Becca glanced around. “I do. I’m pretty sure no one followed us from Guam, but someone’s watching us now.”
“They’re probably hiding inside recycling bins,” Lily muttered. “Or disguised as young moms with strollers. The Order is too smart to be seen, and they have to be, because otherwise everybody would know about them, but no one knows about them except us, of course, which goes without saying, but there you go, I said it anyway.”
That was a perfect Lily kind of sentence. I was getting to like how she got so much in before she ran out of breath and had to stop.
“Kids, look,” Dad said, slowing and facing us. “You’re right to be cautious, but sometimes people are just people, you know? It doesn’t help to see trouble where it isn’t. We have enough to think about without imagining enemies.”
Dad might have been right—he usually is—and by “enough to think about” he probably meant Sara. But ever since we attended Uncle Henry’s funeral in Berlin, we’d been squarely on the Order’s radar. Later, after we’d overheard Galina Krause say, “Bring her to me. Only she can help us now,” we knew that her ugly goons had kidnapped Sara.
What that meant was simple.
Finding the relics and rescuing Sara had become the same quest .
Looking as exhausted as I’ve ever seen him, Dad said, “We have a good bit of time in Honolulu before our flight to San Francisco. I know we’re all hungry, but I want to find a walk-in clinic where someone can take a look at Becca’s arm. Then we’ll get a bite to eat.”
“A clinic would be great,” she said, smiling. “Thanks.”
It was a quick hike past restaurants, souvenir shops, and newsstands to a little clinic, where an intern cleaned and changed Becca’s bandage. After he was done, and Becca gave us the thumbs-up, we headed slowly in the direction of our next departure gate, taking a roundabout route. I mean, we knew the Order would know where we were sooner or later, but we wanted to make it as difficult as possible for them. We started in the opposite direction, doubled back, entered shops and left at different times from different exits. It was probably overkill, but all part of our new way of doing things.

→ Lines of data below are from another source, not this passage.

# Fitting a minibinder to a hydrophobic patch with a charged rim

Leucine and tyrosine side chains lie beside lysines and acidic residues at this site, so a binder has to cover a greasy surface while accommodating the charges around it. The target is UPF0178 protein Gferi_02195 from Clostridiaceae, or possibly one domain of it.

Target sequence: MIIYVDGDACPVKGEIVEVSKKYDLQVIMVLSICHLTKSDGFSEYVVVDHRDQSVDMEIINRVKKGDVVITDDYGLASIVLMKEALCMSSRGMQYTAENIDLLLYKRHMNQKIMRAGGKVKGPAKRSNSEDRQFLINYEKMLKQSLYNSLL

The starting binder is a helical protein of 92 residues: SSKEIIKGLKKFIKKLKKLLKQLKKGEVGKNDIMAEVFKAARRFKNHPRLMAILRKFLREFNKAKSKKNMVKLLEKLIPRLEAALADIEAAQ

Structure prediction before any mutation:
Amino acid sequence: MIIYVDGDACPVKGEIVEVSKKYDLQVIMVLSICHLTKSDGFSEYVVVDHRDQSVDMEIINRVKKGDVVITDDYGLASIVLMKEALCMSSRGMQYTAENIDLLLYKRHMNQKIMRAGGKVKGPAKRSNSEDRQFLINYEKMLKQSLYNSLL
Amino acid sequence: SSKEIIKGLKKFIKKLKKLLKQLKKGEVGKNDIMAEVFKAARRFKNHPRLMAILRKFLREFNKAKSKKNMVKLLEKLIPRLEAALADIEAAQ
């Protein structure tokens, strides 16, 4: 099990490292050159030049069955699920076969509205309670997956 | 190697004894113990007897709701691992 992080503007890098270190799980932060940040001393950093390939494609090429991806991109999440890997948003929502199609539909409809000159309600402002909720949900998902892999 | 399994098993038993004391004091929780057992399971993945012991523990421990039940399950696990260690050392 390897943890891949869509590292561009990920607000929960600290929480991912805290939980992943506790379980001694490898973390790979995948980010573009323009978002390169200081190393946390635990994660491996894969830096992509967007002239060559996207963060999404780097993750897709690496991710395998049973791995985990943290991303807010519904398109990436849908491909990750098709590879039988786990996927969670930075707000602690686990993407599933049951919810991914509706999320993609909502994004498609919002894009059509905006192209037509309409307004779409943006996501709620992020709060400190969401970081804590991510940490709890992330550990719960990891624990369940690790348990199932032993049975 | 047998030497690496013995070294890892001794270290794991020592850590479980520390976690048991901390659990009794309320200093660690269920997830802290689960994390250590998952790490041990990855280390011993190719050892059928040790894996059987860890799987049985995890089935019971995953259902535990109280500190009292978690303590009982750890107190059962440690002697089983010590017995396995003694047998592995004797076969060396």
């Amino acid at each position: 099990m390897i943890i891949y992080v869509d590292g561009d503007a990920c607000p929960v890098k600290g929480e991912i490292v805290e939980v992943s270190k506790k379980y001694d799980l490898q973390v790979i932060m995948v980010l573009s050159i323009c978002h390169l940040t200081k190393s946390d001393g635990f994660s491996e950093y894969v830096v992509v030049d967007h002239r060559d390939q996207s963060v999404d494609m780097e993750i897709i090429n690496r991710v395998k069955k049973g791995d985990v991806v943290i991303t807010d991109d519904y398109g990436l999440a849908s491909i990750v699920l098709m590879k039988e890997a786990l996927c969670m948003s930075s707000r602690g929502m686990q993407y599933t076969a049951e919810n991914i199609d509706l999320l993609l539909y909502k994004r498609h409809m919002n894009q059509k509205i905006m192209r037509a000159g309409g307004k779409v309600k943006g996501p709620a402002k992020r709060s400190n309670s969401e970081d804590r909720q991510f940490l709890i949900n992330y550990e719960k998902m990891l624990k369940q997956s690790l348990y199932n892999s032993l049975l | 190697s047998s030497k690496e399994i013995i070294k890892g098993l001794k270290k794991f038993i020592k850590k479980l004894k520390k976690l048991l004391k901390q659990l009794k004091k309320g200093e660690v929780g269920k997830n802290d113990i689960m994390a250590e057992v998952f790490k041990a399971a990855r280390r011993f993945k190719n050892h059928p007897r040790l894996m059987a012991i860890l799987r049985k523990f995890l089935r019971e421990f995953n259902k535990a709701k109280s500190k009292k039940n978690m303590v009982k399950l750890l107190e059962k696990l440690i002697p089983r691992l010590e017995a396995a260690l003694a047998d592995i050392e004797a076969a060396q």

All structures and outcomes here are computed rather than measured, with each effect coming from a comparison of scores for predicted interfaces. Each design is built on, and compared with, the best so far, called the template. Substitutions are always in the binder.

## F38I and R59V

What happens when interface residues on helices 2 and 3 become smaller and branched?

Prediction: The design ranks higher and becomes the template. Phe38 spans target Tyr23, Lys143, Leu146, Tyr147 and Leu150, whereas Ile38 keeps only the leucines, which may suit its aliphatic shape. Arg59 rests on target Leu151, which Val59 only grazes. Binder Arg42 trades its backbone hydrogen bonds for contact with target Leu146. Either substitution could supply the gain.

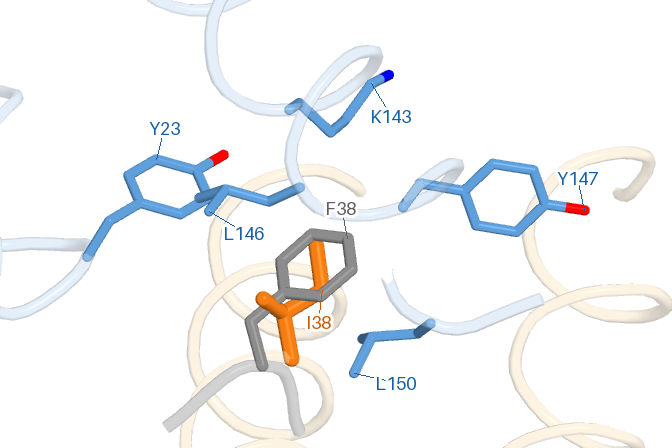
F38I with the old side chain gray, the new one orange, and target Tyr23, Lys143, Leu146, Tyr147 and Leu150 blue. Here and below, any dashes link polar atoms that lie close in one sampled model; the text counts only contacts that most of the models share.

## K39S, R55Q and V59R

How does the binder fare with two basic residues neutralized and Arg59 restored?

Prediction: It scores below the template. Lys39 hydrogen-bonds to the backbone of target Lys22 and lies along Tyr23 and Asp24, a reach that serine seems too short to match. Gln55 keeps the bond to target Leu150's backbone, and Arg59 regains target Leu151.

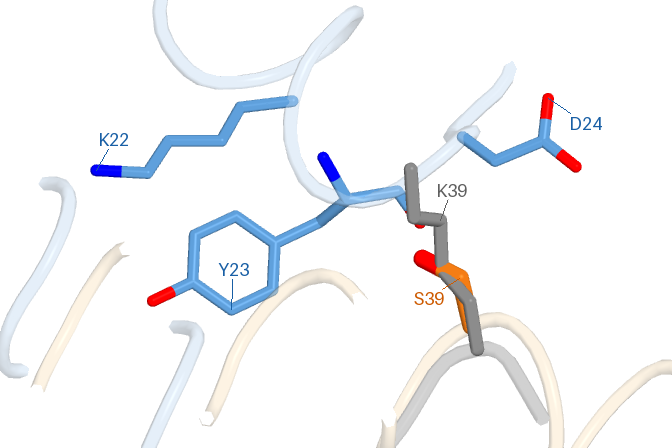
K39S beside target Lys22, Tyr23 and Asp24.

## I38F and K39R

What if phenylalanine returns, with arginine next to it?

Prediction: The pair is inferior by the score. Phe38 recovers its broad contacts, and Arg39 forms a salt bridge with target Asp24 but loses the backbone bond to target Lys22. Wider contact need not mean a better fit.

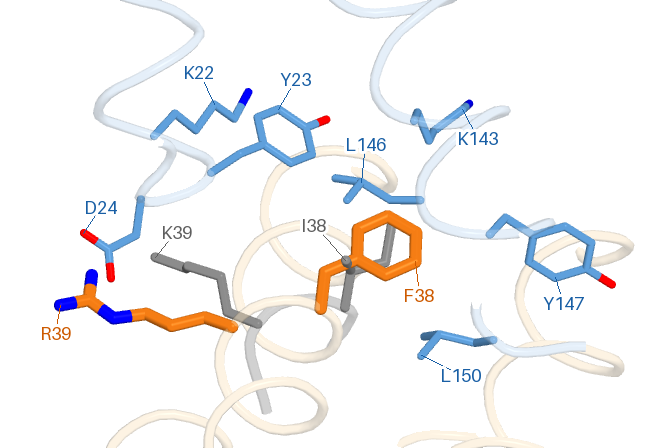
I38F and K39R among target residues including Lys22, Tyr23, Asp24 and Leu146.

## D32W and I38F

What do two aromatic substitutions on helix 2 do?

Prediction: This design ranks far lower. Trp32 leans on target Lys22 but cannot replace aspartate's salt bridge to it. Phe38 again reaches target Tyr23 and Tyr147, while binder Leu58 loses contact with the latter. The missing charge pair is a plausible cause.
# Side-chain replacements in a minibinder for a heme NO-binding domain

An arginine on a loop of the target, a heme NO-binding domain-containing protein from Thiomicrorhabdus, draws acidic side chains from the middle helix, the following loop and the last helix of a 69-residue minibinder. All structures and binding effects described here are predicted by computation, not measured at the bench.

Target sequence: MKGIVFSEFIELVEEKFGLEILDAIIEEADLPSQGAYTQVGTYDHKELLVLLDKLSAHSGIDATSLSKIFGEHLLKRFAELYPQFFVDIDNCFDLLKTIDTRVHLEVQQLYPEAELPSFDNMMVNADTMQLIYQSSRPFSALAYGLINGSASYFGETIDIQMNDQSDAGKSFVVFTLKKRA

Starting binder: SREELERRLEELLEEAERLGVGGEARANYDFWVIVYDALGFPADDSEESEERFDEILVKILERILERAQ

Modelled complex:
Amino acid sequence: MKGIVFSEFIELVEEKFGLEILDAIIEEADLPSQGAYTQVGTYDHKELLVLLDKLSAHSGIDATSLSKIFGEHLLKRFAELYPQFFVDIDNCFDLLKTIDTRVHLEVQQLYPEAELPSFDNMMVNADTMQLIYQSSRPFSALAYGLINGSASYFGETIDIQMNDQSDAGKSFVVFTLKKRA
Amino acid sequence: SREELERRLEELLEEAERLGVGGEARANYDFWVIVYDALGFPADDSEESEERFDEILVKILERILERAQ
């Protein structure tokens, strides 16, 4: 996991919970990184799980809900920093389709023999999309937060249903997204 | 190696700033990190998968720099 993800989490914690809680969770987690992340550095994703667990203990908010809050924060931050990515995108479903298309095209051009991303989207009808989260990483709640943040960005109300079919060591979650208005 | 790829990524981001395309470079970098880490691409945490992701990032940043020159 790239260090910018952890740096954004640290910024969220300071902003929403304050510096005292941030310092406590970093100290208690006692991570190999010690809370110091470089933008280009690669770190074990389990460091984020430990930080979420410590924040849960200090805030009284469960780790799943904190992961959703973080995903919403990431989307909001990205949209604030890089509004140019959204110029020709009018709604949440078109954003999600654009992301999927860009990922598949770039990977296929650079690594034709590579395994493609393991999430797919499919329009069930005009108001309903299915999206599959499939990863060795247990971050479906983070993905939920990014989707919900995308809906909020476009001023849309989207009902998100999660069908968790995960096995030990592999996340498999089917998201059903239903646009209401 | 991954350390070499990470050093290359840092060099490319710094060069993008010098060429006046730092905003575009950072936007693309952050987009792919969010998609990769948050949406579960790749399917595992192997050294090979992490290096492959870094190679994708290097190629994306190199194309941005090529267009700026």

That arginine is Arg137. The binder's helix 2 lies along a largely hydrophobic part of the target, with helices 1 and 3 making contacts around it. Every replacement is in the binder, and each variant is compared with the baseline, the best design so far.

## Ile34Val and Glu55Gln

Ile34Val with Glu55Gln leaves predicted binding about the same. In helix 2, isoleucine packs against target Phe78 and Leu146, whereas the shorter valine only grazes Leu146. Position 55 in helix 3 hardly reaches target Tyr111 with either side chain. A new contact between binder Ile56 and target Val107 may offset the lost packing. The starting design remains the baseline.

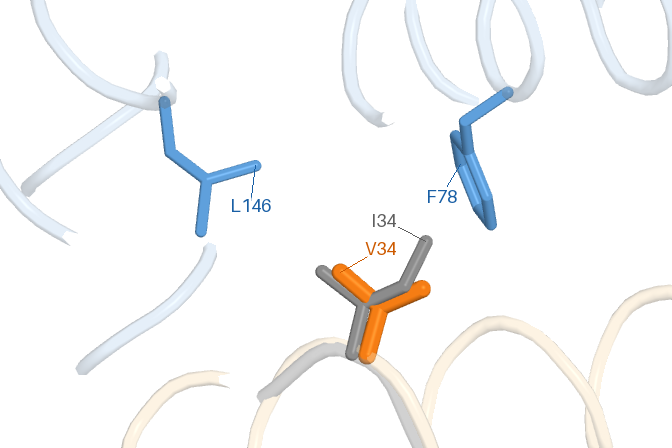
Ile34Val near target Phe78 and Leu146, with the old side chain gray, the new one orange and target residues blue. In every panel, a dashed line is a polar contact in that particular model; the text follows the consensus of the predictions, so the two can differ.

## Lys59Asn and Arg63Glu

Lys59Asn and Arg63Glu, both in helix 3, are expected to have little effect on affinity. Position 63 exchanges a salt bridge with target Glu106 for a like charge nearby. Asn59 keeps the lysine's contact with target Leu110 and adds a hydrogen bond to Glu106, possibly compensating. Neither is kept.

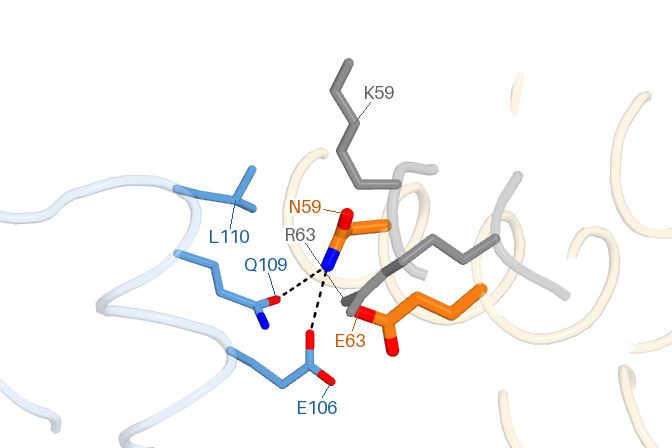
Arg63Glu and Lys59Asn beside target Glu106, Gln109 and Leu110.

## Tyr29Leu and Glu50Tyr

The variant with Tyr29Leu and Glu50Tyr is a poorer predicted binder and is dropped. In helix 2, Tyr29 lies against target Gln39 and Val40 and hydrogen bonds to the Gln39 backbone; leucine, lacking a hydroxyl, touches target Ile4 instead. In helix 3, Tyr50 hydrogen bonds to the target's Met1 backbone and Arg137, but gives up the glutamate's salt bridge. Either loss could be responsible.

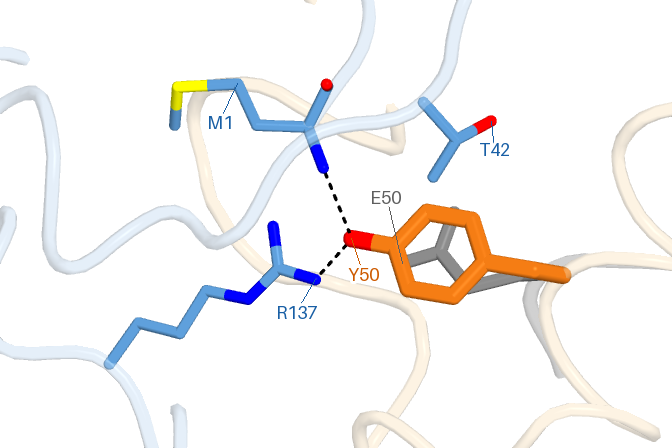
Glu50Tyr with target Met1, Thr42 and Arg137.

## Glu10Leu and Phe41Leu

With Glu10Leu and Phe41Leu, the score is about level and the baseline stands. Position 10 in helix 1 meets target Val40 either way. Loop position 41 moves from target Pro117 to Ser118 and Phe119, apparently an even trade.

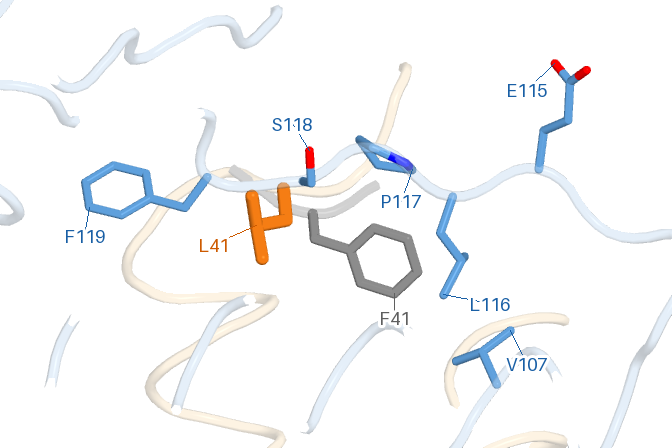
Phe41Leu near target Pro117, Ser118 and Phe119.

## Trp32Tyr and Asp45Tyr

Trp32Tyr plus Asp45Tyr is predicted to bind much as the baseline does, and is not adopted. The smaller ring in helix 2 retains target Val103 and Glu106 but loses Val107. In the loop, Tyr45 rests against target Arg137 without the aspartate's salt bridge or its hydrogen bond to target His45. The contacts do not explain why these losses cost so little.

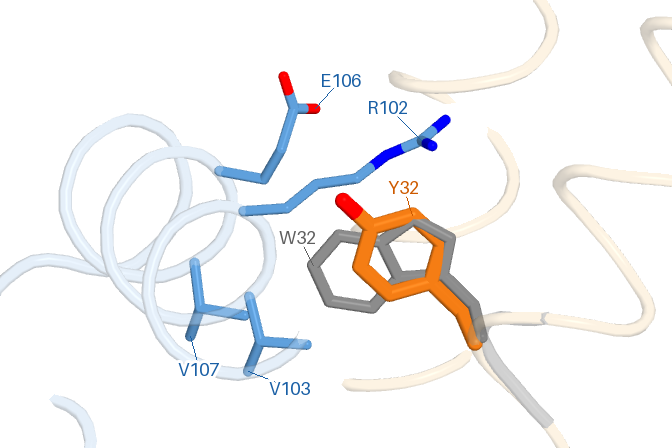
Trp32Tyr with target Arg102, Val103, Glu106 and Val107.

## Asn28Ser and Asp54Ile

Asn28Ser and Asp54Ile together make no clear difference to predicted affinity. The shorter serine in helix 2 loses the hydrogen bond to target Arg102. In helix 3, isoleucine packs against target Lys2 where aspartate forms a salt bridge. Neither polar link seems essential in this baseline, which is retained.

Luckily, there was no rush. Our flight to San Francisco was still several hours away.
I should mention that we’ve learned to travel light. Pretty much all I keep in my backpack are a change of jeans, two shirts, underwear and socks, an extra pair of sneakers, and a baseball cap. In a leather envelope, I carry the celestial map that Uncle Henry gave me on my seventh birthday. It was a major clue in starting us on the search for the relics.
Oh, and I also have two sixteenth-century dueling daggers.
Not your normal luggage, I know. One of the daggers belonged to Copernicus, the other to the explorer Ferdinand Magellan, who turned out to be Vela’s first Guardian. I sort of argued with my dad that because he had Vela hidden in his bag, it was smart for someone else to hide the daggers. Besides, the security-evading holster the Guardian Carlo Nuovenuto had given me in Italy was so techie, I’d successfully brought both blades through several security checkpoints. Dad agreed.
Security had become a major priority, for obvious reasons.
Carlo had also given us a new cell phone, but we were pretty sure it had been hacked in Guam, so Dad stopped at a kiosk and bought us three new ones, another part of his plan to throw off the Order. He gave a bottom-of-the-line one to Darrell, kept one for himself, and gave a high-end smartphone to Lily.
“I feel like a spy,” she said, admiring its features. “I guess we make only essential calls and searches?”
“Exactly,” my dad said. “No way are these a gift. We need to take our situation seriously. We’ll keep only each other’s numbers, and every few days, we’ll get new phones. It’ll be expensive, but safer. It’s just one way to stay ahead of the Order.”